Zorzal criollo, año 2003 por Miguel Rodriguez
Inevitablemente tango, Torre pastora de puentes. Va esta composición dedicada a sus inspiradores, Chango y Enriquito, ambos made in Argentina la inmensa, Argentina la bella. Como Gardel es el pretexto, así la titulé « Gardel, año 2003 ». Con la misma celebré mis veinte años en Francia, que no son nada. Dice así:
Este pasado viernes llamé a Eduardo Pollastri, también conocido como Chango, un pata argentino de la Edad de Oro en Aix-en-Provence, cuando los chés eran los reyes del mambo en aquellos ochenta y pico memorables.
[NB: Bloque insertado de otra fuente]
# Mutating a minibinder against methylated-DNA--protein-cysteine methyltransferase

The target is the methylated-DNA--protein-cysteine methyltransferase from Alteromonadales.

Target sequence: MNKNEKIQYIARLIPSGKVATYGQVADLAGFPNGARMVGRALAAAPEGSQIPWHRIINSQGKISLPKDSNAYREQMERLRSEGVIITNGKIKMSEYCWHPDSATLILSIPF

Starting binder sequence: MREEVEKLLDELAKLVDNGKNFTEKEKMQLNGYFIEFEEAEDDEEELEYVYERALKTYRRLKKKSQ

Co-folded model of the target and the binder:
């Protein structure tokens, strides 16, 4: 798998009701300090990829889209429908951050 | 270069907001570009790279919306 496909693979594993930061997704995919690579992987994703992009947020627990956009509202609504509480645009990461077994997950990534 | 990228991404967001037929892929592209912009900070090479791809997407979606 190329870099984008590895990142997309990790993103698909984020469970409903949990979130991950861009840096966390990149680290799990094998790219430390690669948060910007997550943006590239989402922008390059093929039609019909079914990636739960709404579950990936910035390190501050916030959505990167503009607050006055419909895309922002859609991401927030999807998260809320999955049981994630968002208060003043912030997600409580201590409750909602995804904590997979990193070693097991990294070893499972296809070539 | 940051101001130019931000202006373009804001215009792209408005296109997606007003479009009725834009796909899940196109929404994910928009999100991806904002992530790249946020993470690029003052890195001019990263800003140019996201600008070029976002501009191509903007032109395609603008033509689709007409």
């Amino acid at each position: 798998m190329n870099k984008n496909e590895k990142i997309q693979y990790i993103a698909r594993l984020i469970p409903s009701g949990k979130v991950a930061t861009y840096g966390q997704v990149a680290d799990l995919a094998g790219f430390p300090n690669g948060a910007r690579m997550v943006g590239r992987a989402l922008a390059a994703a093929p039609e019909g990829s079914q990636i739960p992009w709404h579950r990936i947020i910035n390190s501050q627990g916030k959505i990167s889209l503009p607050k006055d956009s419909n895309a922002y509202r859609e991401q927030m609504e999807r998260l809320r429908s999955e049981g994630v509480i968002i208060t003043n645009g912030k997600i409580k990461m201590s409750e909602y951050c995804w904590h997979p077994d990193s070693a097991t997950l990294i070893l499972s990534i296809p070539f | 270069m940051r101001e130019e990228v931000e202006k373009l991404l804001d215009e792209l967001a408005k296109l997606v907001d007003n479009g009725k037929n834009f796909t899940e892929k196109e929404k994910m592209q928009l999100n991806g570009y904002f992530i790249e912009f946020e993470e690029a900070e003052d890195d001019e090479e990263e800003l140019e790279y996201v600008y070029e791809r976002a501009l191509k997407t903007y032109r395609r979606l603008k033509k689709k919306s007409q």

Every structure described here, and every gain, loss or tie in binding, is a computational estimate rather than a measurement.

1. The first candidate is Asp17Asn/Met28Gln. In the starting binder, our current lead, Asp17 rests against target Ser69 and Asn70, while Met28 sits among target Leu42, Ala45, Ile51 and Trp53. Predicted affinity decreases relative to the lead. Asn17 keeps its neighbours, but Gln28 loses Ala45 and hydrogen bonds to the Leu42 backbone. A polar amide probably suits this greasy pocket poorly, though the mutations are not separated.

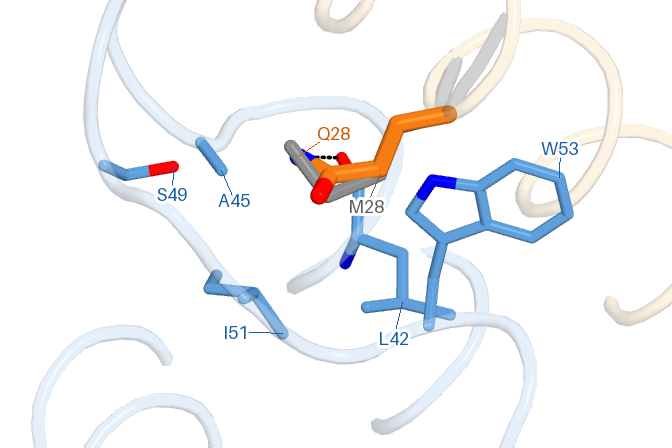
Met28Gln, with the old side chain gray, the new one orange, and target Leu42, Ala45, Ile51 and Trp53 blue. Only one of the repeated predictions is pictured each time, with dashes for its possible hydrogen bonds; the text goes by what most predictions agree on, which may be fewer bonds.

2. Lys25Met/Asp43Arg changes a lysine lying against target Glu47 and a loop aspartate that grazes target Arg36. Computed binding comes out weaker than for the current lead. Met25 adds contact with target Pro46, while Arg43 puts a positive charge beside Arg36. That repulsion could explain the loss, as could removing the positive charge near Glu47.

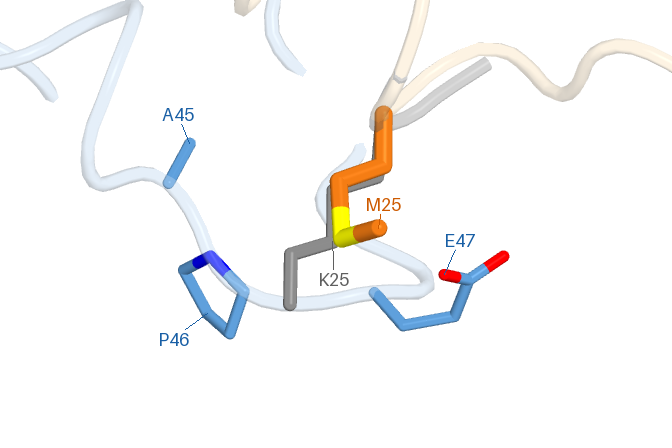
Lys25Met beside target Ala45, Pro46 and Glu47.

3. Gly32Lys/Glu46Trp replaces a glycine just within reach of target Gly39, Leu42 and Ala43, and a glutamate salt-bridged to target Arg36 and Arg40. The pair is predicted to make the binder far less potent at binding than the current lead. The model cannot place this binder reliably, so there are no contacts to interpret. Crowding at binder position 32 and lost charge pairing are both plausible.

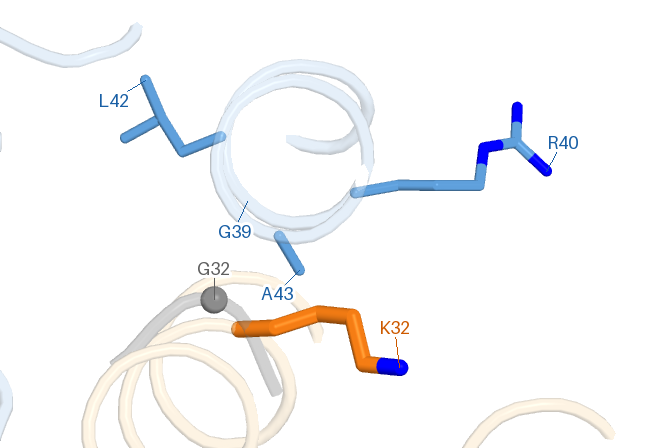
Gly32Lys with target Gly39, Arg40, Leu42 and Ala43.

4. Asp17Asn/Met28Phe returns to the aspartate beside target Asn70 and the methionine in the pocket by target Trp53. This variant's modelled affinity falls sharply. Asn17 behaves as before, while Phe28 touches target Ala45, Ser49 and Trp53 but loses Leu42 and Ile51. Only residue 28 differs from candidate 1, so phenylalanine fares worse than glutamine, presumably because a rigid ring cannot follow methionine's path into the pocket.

Como vive cerca –en la rue du Poteau, metro Jules Joffrin–, se me ocurrió visitarlo, acariciando la posibilidad « de irnos de joda », como dicen los argentinos. Al salir del metro, creo que por intuición, lo llamé con el celular, y me dijo que estaba saliendo, tenía un asunto pendiente, y me dio cita más tarde, frente a mi propia casa, en la esquina del boulevard Rochechouart con el boulevard Magenta. Cuando llegó me di cuenta que hacía mucho tiempo que no nos veíamos –meses, trimestres–, porque así es París. Hablamos del Vago y de Jorgito, de Aix, de algunos amores pretéritos, qué epoca maravillosa, dijo nostálgico, creo que nunca he vuelto a coger tanto en la vida, che.
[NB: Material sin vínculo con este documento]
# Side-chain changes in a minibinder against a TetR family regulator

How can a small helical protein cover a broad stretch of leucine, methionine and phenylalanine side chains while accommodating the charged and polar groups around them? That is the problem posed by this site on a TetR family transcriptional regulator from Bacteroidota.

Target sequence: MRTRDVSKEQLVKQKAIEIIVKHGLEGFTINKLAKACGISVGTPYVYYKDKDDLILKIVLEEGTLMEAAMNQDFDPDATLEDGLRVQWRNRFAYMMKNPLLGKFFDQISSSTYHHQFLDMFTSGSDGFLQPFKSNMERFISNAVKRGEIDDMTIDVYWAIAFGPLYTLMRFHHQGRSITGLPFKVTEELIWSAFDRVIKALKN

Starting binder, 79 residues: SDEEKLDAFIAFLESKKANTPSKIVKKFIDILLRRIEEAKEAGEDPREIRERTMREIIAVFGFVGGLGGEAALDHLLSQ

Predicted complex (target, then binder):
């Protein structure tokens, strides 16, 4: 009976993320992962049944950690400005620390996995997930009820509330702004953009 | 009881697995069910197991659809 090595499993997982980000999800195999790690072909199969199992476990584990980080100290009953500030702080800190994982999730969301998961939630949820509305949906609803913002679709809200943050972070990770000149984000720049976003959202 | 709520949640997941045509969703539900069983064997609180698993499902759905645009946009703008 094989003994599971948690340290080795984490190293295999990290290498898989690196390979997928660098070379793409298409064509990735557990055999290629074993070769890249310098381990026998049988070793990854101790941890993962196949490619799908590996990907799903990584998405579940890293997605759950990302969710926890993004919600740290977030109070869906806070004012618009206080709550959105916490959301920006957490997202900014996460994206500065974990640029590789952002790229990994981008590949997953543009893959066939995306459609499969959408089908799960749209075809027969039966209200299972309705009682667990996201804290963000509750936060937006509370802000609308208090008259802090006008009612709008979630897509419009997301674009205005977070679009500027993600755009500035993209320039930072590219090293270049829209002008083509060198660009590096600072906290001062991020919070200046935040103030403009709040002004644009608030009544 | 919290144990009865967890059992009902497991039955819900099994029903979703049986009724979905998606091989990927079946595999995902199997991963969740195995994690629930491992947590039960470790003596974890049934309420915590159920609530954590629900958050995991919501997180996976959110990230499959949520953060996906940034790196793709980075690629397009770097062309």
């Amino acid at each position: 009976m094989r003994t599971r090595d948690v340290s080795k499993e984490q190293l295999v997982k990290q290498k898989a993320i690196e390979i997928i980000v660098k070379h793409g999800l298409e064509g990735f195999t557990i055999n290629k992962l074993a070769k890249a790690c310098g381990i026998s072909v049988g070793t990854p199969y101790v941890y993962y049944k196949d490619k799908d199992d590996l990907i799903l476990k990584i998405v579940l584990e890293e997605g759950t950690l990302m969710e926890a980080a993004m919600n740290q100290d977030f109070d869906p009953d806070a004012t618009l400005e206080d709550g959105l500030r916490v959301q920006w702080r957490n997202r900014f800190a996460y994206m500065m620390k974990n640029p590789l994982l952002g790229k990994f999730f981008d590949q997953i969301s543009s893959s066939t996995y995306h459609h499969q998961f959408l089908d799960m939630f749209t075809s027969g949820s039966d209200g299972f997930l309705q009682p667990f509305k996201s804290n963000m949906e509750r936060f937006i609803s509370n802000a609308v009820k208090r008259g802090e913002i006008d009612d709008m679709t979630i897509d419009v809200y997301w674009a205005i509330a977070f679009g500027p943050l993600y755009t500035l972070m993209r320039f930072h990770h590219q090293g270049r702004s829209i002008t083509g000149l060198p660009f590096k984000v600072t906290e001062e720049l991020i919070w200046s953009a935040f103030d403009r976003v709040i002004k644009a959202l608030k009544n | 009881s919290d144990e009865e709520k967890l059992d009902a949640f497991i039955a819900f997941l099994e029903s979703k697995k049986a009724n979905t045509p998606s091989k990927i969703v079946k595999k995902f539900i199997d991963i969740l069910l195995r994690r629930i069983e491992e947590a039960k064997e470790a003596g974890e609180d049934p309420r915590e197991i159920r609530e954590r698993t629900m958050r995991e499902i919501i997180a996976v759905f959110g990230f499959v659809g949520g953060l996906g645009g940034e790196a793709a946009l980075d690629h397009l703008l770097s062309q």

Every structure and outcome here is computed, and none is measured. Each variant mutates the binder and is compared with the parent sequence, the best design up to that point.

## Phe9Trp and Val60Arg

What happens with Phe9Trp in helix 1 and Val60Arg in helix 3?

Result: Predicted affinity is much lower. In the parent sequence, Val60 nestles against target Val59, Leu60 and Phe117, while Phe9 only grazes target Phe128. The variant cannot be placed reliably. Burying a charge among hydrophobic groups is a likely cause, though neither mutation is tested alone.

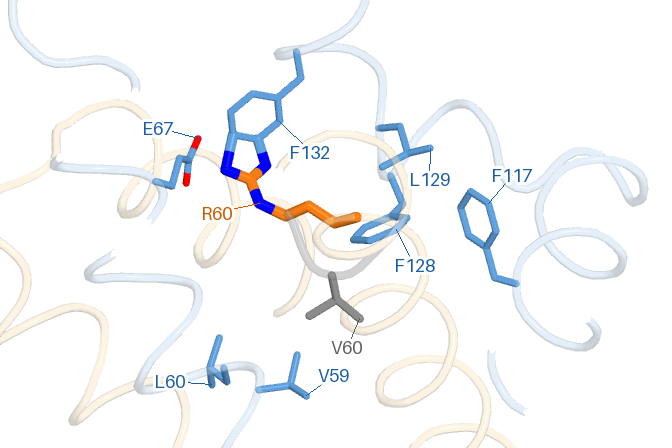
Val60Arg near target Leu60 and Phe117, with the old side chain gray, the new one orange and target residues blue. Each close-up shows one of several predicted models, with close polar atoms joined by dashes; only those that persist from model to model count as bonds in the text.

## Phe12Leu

–De pronto el eterno retorno existe– dije medio sibilino.
Chango tiene un buen carro. Enriquito, a cuya casa iríamos luego para los aperitivos, un carrazo. Muy risueño, Pollastri hablaba con éste vía celular que yo me obstino en llamar telefonino, y que Chango prefiere seguir llamando celular, celular, che, nada de telefonino, porque este vocablo le recuerda a su ex mujer italiana, la madre de sus hijas, sube rápido, dijo, no vaya a ser que anden por ahí los canas, tengo una canción para vos. Era una de Gardel, esa tan famosa, según la cual veinte años no es nada, y febril la mirada, y la nieve del tiempo, y volver, volver, volver al Argentina otra vez. Me acordé del profe Soumérou, de Tellerman, del profesor Powell, del Turco, de Julito, de Rabinovich y sí, no son nada en verdad, nada de nada, veinte años en Francia y parece que fue ayer.
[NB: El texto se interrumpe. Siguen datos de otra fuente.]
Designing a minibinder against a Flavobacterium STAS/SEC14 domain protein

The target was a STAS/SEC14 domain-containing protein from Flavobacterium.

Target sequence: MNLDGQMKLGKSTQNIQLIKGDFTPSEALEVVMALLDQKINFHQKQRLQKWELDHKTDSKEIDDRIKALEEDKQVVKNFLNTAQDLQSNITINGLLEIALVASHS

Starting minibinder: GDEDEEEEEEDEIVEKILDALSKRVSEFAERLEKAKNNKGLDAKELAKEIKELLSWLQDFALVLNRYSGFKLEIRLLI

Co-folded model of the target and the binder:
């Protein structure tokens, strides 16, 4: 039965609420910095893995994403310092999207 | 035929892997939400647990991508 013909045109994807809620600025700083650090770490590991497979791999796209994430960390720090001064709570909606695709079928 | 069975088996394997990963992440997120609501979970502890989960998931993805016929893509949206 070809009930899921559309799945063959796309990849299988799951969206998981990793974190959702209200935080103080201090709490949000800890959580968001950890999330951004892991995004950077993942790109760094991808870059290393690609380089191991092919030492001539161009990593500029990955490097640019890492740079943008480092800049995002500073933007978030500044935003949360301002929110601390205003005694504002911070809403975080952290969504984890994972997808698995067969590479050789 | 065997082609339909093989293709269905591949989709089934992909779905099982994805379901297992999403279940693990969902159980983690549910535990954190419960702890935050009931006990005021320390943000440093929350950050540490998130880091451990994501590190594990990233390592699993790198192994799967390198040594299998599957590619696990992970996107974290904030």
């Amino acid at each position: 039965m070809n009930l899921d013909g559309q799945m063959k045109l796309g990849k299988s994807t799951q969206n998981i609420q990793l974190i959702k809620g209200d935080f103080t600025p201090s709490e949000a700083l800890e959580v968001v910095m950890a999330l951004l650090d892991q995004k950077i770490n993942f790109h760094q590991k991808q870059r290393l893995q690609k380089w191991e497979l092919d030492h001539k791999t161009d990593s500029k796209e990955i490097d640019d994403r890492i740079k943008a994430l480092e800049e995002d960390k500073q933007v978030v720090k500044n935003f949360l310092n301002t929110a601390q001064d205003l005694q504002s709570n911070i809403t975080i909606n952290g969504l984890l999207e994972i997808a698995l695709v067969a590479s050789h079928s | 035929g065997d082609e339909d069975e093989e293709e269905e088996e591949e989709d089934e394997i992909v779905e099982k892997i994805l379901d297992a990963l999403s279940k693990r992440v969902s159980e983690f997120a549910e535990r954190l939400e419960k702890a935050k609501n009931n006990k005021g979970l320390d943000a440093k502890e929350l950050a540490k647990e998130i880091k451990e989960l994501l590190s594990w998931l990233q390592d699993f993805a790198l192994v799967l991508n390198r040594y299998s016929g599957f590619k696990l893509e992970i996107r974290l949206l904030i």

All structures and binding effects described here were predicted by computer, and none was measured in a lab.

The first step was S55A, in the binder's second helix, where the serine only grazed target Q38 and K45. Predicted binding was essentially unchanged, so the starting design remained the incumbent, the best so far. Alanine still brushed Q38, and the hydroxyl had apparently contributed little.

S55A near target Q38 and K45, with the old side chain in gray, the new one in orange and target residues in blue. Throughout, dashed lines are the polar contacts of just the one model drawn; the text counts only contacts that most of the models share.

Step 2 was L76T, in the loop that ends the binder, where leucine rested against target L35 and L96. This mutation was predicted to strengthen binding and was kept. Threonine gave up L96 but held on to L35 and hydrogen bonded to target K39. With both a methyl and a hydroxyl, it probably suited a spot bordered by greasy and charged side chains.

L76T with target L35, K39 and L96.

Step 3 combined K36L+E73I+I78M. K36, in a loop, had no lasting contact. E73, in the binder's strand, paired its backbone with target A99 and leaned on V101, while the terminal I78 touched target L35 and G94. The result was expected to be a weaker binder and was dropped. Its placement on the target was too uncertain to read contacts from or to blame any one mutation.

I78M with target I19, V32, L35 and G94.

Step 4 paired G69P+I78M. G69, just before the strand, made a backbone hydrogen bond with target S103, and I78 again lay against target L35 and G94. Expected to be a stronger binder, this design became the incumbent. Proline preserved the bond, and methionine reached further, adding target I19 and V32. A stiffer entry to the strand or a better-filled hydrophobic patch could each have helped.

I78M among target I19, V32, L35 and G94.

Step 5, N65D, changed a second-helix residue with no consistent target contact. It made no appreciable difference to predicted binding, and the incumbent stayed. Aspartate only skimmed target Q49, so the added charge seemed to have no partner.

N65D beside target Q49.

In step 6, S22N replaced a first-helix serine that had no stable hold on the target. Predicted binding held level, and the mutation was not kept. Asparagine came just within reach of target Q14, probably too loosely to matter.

Apenas nos dirigimos hacia la Place de Clichy, rumbo a lo de Enriquito, el riojano empezó a culturizarme contándome cosas sobre Gardel, cosas que jamás hubiera imaginado, pues hasta entonces no tenía cultura gardeliana. El Zorzal Criollo habría sido francés de nacimiento. Pero veamos. Ya sea 1) Gardel nació en Tacuarembó, Uruguay, el 11 de diciembre de 1887 o 2) nació en la bella ciudad de Toulouse, otro 11 de diciembre, pero de 1890 o 3) en Buenos Aires, a la edad de dos años y medio.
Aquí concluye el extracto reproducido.